=== Input data ===

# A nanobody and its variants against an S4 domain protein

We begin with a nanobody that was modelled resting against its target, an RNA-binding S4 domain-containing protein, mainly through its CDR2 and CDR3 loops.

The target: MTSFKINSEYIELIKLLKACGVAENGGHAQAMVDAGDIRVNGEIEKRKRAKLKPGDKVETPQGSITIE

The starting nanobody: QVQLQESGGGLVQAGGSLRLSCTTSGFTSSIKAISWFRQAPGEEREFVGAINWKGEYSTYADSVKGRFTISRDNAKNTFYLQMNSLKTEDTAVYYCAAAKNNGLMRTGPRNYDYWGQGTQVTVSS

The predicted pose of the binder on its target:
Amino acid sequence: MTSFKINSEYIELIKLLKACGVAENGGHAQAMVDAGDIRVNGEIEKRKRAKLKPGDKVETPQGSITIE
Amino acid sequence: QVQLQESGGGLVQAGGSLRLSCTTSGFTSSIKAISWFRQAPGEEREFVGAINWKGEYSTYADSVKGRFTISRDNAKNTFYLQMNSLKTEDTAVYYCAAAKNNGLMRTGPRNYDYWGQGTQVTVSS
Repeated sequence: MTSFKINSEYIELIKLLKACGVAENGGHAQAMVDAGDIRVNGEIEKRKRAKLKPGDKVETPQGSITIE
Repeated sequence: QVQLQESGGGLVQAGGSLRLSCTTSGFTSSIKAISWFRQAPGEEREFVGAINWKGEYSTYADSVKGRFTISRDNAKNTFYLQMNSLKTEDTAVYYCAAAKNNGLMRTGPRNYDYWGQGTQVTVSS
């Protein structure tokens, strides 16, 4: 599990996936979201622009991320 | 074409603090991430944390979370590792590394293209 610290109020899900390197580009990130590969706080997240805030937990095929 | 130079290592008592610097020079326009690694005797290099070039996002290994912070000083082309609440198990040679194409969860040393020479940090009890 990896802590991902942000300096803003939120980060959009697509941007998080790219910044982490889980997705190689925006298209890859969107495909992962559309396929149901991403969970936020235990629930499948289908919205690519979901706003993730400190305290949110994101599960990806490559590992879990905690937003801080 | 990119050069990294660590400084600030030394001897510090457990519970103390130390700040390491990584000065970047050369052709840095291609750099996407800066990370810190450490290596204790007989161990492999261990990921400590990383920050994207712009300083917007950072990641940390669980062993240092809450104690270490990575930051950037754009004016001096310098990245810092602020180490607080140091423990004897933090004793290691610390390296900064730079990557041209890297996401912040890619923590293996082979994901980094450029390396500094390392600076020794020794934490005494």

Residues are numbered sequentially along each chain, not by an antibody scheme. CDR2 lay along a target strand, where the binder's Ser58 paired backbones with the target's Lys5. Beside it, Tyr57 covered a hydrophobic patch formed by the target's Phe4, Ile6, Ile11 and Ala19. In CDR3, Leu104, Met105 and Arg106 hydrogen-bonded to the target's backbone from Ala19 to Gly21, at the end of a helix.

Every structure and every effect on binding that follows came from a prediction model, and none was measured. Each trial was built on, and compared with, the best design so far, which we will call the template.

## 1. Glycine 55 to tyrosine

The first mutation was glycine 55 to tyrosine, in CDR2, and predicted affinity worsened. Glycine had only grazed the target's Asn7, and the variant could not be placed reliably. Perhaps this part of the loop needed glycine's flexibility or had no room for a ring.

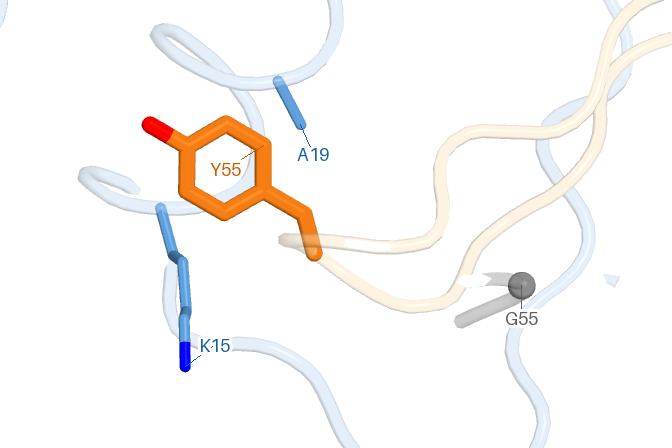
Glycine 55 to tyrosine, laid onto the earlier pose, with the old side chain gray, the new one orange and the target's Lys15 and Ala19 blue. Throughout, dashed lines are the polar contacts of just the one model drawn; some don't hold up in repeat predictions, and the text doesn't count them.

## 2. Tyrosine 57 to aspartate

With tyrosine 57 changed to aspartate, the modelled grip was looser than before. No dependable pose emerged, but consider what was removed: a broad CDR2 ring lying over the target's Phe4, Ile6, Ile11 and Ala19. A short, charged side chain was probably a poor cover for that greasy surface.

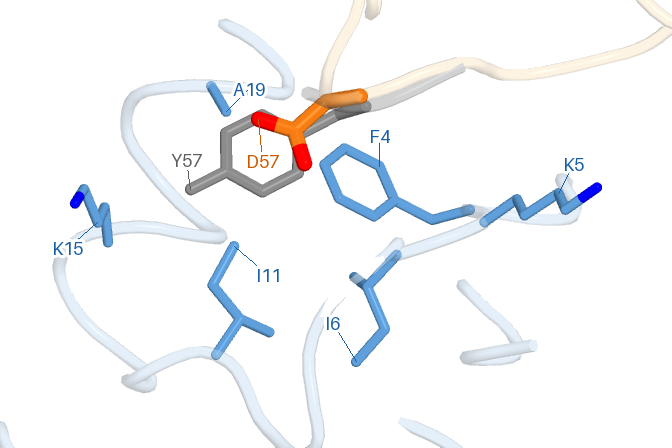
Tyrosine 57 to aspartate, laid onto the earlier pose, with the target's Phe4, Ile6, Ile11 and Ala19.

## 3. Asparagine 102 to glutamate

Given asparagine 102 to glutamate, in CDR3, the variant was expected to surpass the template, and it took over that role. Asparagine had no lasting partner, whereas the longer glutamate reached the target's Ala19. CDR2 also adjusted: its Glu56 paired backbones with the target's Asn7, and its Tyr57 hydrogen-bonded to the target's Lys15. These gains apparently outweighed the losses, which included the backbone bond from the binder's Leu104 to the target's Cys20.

===

The reply should consist of a single number: how many lines in the listing contain the word "bonded".

### [Exercise result]
2